**Task brief:**
From the data below, return each line in which the string "polar" is found.

[Records from a data collection]
****

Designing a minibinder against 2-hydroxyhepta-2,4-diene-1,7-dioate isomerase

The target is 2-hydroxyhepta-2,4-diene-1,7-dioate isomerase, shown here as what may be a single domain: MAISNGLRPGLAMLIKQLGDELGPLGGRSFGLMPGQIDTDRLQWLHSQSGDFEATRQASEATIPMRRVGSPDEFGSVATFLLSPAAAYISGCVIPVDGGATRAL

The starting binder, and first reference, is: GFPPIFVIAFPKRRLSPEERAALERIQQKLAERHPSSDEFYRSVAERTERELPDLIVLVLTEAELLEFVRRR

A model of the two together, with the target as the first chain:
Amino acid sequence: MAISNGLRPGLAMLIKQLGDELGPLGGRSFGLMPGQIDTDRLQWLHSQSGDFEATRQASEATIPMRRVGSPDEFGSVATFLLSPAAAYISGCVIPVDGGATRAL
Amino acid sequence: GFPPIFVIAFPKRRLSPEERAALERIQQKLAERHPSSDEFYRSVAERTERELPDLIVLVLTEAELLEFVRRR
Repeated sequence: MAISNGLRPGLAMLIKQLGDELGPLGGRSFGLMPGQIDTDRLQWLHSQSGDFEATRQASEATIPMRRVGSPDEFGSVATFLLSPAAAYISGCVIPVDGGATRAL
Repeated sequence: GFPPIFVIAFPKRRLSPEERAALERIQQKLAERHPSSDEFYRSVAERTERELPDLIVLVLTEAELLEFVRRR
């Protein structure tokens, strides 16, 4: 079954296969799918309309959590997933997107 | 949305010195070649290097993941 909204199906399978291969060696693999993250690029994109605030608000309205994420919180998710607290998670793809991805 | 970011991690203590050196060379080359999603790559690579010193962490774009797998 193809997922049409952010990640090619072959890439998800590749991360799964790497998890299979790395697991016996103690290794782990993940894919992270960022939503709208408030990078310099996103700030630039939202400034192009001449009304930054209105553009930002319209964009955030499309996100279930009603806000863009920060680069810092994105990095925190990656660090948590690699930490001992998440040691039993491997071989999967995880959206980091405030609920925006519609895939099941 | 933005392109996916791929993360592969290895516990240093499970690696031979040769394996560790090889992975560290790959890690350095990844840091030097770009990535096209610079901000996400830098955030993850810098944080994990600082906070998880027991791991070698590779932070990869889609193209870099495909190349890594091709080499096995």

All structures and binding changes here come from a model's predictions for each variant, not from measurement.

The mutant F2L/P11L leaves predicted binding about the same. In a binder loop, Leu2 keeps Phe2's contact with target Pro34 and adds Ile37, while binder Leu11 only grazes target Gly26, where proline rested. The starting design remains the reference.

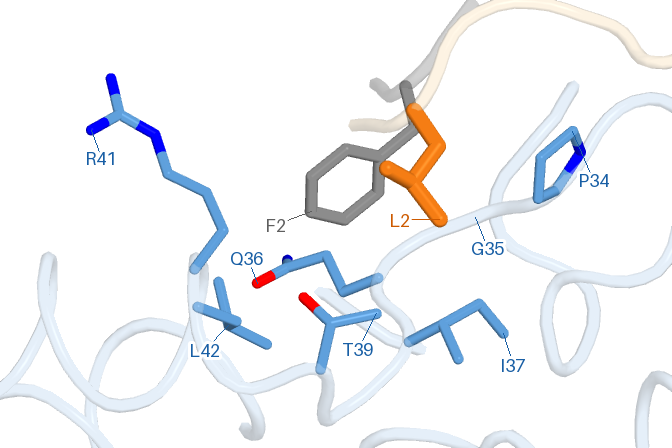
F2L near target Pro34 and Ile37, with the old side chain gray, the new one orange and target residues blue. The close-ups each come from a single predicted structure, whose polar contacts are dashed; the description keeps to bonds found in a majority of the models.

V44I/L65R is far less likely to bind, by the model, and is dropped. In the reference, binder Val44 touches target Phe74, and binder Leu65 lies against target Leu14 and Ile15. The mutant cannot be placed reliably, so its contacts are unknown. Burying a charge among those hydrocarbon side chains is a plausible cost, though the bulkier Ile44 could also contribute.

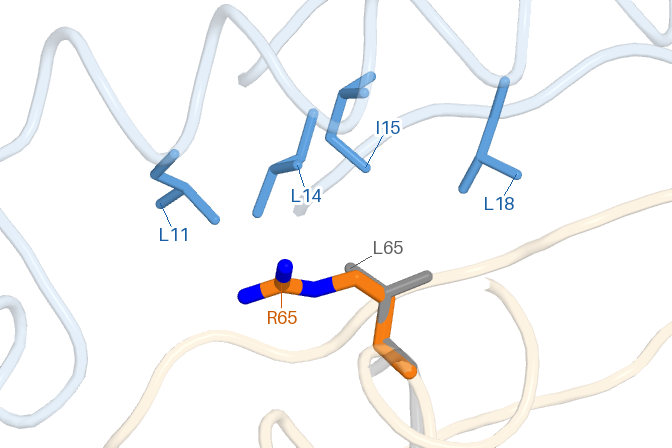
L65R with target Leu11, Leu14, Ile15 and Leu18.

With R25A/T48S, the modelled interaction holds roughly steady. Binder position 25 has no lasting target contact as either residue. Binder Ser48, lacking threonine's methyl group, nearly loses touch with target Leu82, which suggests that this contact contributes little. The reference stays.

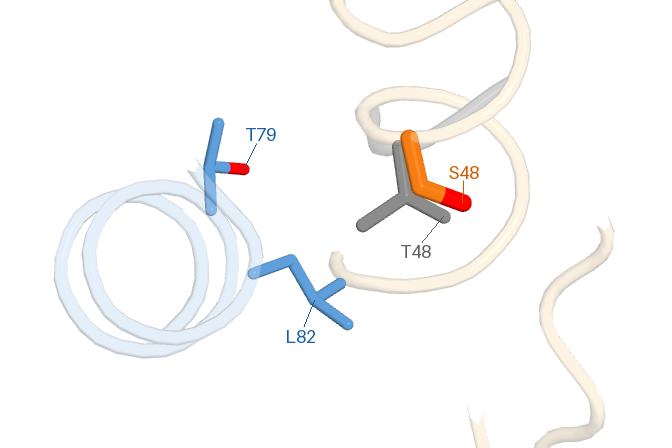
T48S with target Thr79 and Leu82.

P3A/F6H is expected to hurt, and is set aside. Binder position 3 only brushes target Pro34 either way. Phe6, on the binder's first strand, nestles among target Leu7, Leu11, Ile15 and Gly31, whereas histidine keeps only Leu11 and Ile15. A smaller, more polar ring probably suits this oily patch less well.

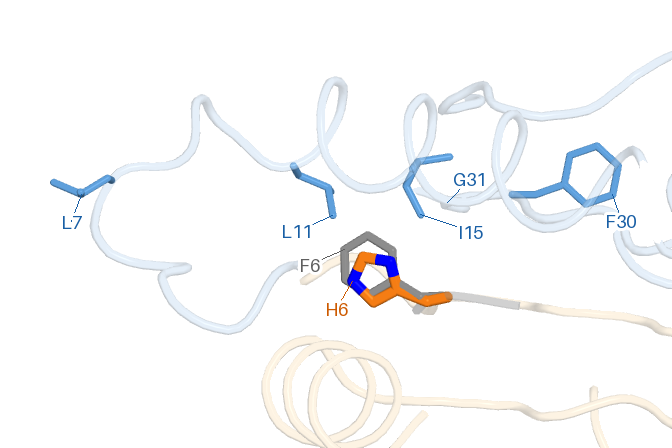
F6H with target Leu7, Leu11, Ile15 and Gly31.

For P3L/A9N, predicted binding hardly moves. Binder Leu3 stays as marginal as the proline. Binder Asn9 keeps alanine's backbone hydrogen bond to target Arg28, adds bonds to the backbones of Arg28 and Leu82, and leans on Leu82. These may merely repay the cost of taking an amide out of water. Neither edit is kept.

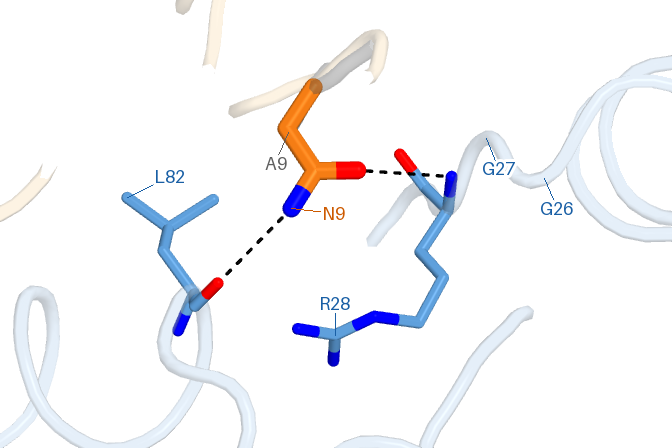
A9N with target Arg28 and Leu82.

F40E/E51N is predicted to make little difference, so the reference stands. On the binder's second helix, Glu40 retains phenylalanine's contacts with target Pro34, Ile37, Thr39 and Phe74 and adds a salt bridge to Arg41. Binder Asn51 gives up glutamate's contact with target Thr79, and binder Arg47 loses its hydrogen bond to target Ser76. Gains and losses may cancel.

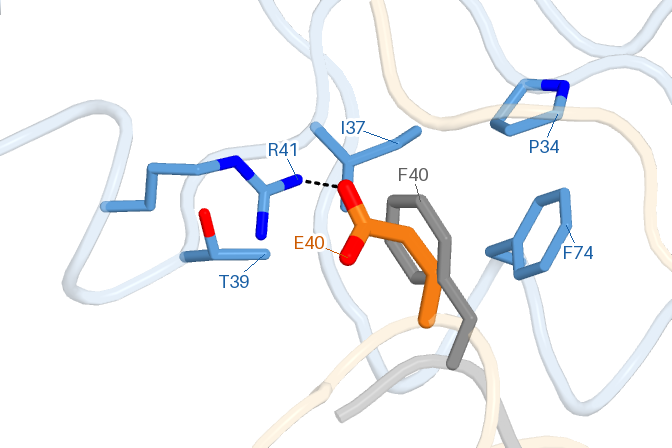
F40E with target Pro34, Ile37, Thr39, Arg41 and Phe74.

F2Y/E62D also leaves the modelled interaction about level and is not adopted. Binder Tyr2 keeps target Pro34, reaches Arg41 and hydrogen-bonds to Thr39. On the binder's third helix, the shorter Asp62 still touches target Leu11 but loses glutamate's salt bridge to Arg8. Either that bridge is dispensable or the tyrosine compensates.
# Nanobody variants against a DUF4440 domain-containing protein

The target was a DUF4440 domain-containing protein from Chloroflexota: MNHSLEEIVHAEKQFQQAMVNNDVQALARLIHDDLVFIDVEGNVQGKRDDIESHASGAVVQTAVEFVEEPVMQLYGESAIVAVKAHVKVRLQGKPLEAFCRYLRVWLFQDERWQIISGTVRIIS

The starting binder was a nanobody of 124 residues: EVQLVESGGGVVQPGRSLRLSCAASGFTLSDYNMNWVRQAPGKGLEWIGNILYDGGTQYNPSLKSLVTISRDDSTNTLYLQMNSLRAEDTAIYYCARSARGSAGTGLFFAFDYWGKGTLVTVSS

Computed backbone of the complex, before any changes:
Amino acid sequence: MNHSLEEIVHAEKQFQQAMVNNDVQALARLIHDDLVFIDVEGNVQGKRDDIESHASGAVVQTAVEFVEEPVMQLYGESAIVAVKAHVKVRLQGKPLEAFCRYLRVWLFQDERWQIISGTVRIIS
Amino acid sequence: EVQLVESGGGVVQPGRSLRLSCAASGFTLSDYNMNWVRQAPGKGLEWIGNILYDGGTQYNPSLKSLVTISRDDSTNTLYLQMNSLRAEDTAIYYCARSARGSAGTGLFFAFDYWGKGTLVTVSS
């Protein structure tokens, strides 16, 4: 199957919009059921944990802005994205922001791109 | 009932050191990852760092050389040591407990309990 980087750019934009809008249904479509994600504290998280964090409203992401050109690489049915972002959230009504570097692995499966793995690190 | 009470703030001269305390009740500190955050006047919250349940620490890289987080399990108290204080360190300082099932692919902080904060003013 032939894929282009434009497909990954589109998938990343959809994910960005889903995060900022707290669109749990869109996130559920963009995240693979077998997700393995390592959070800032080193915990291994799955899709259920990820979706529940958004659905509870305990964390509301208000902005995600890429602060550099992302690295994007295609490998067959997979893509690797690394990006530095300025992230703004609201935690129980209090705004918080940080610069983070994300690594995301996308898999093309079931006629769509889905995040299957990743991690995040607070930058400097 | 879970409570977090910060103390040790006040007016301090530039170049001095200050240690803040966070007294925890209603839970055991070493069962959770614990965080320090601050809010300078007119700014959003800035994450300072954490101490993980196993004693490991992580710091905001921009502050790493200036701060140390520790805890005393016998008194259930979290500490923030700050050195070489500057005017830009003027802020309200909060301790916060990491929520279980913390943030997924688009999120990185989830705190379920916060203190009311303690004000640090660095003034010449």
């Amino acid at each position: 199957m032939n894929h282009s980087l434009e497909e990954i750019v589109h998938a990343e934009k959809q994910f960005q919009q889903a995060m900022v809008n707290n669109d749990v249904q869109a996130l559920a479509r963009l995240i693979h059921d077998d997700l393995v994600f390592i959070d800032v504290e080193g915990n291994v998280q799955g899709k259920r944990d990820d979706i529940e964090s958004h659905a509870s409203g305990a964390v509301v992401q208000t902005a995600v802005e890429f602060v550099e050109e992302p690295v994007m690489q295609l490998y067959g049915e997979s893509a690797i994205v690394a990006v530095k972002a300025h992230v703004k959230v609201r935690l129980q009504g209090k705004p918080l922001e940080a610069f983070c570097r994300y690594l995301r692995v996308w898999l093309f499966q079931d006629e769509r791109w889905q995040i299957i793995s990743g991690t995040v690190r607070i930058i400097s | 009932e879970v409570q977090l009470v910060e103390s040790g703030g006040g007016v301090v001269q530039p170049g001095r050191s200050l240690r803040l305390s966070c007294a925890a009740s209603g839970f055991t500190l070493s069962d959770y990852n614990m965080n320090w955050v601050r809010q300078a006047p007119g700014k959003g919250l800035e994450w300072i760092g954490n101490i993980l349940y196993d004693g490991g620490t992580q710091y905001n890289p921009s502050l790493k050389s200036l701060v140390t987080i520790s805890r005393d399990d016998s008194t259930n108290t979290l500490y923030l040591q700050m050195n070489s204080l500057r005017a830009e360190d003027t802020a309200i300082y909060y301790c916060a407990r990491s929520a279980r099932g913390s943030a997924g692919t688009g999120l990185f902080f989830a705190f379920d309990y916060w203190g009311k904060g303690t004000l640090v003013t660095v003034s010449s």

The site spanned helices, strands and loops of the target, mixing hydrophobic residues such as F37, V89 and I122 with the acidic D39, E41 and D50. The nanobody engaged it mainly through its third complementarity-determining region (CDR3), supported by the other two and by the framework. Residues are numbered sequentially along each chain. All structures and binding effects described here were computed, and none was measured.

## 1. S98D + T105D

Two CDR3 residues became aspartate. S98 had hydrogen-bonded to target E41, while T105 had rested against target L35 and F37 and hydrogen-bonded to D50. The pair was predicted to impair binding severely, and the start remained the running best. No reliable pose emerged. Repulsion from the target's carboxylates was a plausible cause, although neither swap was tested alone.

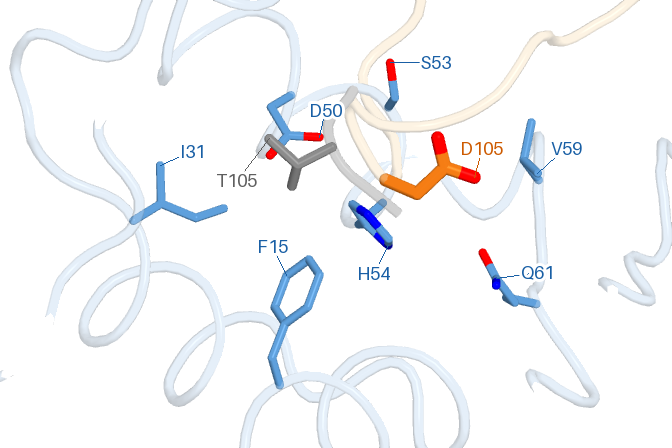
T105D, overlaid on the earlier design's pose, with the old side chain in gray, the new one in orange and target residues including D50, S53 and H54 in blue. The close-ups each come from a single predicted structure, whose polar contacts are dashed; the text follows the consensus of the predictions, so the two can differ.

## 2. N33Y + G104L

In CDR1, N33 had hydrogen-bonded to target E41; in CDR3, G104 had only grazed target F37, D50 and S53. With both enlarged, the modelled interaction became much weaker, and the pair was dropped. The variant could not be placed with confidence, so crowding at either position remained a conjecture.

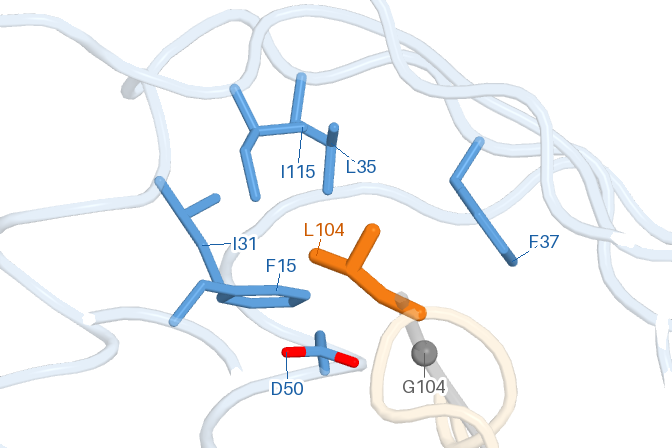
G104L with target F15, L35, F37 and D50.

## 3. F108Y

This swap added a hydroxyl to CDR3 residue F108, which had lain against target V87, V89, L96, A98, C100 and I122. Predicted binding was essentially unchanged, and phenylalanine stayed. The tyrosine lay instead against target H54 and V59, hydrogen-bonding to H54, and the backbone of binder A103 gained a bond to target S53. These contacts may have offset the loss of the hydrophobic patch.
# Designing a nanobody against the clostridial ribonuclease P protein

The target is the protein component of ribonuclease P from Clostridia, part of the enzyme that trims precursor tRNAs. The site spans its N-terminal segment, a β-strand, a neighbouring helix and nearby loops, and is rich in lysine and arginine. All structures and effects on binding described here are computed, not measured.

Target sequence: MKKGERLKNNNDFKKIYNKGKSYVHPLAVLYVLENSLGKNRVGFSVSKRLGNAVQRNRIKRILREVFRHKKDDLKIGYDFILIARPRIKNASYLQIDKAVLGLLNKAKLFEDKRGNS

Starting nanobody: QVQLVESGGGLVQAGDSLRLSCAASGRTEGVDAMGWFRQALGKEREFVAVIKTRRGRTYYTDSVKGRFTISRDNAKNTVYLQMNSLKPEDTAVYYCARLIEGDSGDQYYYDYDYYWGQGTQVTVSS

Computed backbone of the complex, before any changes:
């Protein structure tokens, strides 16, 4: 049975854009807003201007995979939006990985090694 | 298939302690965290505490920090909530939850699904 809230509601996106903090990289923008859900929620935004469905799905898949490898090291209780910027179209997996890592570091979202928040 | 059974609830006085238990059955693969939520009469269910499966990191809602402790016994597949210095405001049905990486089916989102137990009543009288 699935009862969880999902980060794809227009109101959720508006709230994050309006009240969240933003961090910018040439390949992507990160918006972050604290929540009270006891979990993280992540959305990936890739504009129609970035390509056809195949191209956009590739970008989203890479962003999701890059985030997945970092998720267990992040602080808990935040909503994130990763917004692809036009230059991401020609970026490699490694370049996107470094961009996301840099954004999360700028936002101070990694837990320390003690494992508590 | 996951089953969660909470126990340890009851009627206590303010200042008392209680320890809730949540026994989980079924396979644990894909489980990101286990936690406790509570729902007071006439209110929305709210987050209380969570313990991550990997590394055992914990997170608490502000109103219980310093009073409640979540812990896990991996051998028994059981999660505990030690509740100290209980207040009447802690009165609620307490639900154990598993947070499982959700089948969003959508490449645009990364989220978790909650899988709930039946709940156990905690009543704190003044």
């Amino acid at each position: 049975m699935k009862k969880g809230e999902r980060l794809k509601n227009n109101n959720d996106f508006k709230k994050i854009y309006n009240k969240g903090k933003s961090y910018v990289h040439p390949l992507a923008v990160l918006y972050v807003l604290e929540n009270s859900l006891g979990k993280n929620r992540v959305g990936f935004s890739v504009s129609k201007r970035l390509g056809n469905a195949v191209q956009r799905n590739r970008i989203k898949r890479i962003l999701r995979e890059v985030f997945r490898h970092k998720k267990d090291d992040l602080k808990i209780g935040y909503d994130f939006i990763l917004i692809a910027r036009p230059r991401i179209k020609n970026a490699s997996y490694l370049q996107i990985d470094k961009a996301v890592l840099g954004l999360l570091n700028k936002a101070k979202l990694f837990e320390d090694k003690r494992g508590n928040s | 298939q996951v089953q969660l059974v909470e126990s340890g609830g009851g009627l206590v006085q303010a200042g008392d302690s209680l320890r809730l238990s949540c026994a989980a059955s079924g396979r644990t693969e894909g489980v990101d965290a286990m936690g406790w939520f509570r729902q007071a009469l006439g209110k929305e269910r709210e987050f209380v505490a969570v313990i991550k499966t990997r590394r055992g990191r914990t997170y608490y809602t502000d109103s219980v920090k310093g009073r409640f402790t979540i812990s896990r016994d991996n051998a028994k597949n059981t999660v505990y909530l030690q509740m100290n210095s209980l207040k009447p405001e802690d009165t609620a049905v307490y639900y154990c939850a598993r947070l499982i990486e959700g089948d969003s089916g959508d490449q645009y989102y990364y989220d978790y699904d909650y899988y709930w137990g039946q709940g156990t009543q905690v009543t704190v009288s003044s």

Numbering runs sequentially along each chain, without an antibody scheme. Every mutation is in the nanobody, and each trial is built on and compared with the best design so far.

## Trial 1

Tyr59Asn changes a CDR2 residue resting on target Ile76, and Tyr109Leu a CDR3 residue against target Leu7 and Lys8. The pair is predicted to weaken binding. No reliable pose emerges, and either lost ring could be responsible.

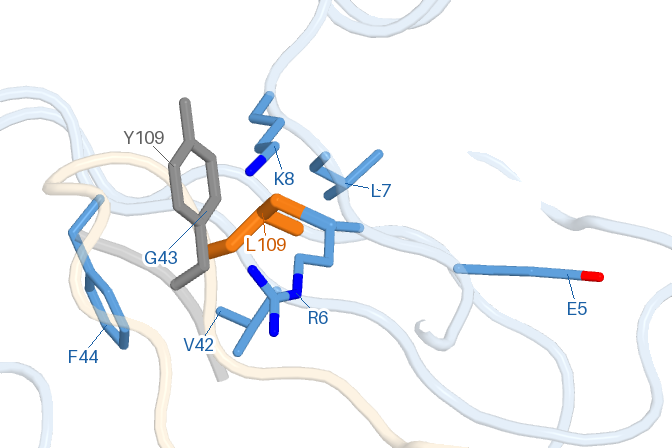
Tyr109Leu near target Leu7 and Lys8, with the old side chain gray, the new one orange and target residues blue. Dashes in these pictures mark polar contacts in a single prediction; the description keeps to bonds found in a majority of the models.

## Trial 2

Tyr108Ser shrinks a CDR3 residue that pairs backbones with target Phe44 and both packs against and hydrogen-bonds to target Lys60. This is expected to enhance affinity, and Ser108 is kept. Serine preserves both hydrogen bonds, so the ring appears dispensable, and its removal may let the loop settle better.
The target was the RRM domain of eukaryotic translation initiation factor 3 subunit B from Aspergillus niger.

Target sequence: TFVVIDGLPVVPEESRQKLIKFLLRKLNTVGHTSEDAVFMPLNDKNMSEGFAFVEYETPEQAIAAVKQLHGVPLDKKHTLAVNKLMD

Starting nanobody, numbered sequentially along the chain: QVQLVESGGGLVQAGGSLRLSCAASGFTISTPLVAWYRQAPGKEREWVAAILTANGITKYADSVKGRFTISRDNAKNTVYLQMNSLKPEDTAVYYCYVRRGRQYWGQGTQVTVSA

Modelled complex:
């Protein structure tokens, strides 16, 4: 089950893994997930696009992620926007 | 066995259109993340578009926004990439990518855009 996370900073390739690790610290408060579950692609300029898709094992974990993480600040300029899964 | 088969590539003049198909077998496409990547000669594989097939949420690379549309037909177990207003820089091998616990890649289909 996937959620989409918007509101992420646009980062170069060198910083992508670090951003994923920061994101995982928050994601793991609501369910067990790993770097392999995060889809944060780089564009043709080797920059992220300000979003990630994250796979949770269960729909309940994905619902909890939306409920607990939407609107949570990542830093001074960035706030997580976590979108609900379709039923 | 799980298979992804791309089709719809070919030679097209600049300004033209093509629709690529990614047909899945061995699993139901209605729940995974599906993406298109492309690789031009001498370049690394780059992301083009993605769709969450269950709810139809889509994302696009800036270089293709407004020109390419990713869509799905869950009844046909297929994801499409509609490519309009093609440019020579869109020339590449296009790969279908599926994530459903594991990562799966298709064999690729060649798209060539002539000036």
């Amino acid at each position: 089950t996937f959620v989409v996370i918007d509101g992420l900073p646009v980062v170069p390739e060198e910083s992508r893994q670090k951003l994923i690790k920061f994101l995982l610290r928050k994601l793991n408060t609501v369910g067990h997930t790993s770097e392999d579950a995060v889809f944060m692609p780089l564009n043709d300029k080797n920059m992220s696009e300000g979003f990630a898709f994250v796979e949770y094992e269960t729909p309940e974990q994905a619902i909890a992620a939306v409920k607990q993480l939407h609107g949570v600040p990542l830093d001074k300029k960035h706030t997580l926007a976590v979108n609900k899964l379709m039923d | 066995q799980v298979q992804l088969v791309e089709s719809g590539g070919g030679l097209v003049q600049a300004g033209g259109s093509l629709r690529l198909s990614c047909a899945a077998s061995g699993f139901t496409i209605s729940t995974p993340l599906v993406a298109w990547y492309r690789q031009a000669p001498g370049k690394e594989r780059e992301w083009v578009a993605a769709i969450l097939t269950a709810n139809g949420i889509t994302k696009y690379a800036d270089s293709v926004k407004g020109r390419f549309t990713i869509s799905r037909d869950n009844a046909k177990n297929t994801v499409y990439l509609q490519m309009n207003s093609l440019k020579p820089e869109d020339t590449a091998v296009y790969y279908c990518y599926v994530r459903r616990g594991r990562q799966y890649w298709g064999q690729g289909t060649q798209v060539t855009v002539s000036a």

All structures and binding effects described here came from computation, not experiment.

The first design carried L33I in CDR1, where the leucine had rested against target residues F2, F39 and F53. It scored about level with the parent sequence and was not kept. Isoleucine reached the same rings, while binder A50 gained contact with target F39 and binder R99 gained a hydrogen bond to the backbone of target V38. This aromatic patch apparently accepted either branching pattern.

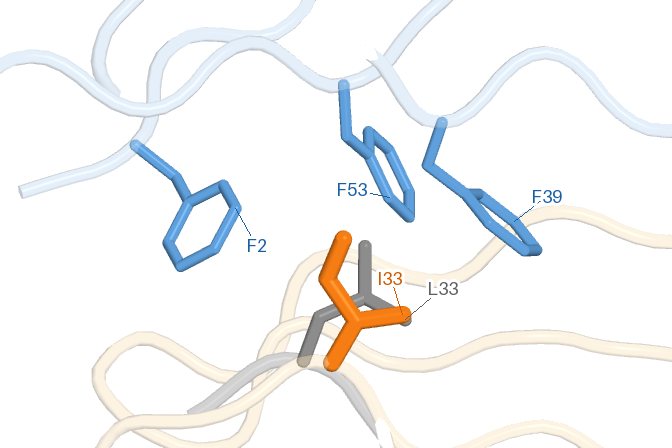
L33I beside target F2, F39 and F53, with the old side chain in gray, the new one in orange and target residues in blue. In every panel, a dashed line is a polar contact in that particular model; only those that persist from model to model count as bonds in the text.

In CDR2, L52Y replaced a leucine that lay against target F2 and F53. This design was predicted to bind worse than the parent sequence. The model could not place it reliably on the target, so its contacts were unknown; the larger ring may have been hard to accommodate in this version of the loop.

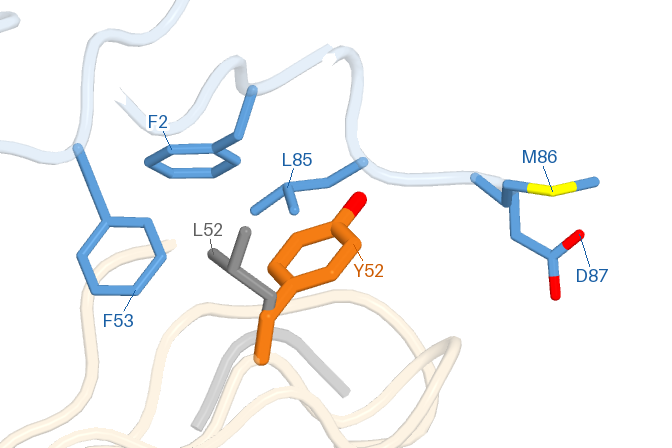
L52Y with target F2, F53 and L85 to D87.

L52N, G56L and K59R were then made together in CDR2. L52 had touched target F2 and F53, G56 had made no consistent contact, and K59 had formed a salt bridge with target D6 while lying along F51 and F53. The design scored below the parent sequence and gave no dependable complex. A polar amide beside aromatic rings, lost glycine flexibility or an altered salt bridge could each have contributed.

****

**Response area:**
F2L near target Pro34 and Ile37, with the old side chain gray, the new one orange and target residues blue. The close-ups each come from a single predicted structure, whose polar contacts are dashed; the description keeps to bonds found in a majority of the models.
P3A/F6H is expected to hurt, and is set aside. Binder position 3 only brushes target Pro34 either way. Phe6, on the binder's first strand, nestles among target Leu7, Leu11, Ile15 and Gly31, whereas histidine keeps only Leu11 and Ile15. A smaller, more polar ring probably suits this oily patch less well.
T105D, overlaid on the earlier design's pose, with the old side chain in gray, the new one in orange and target residues including D50, S53 and H54 in blue. The close-ups each come from a single predicted structure, whose polar contacts are dashed; the text follows the consensus of the predictions, so the two can differ.
Tyr109Leu near target Leu7 and Lys8, with the old side chain gray, the new one orange and target residues blue. Dashes in these pictures mark polar contacts in a single prediction; the description keeps to bonds found in a majority of the models.
L33I beside target F2, F39 and F53, with the old side chain in gray, the new one in orange and target residues in blue. In every panel, a dashed line is a polar contact in that particular model; only those that persist from model to model count as bonds in the text.
L52N, G56L and K59R were then made together in CDR2. L52 had touched target F2 and F53, G56 had made no consistent contact, and K59 had formed a salt bridge with target D6 while lying along F51 and F53. The design scored below the parent sequence and gave no dependable complex. A polar amide beside aromatic rings, lost glycine flexibility or an altered salt bridge could each have contributed.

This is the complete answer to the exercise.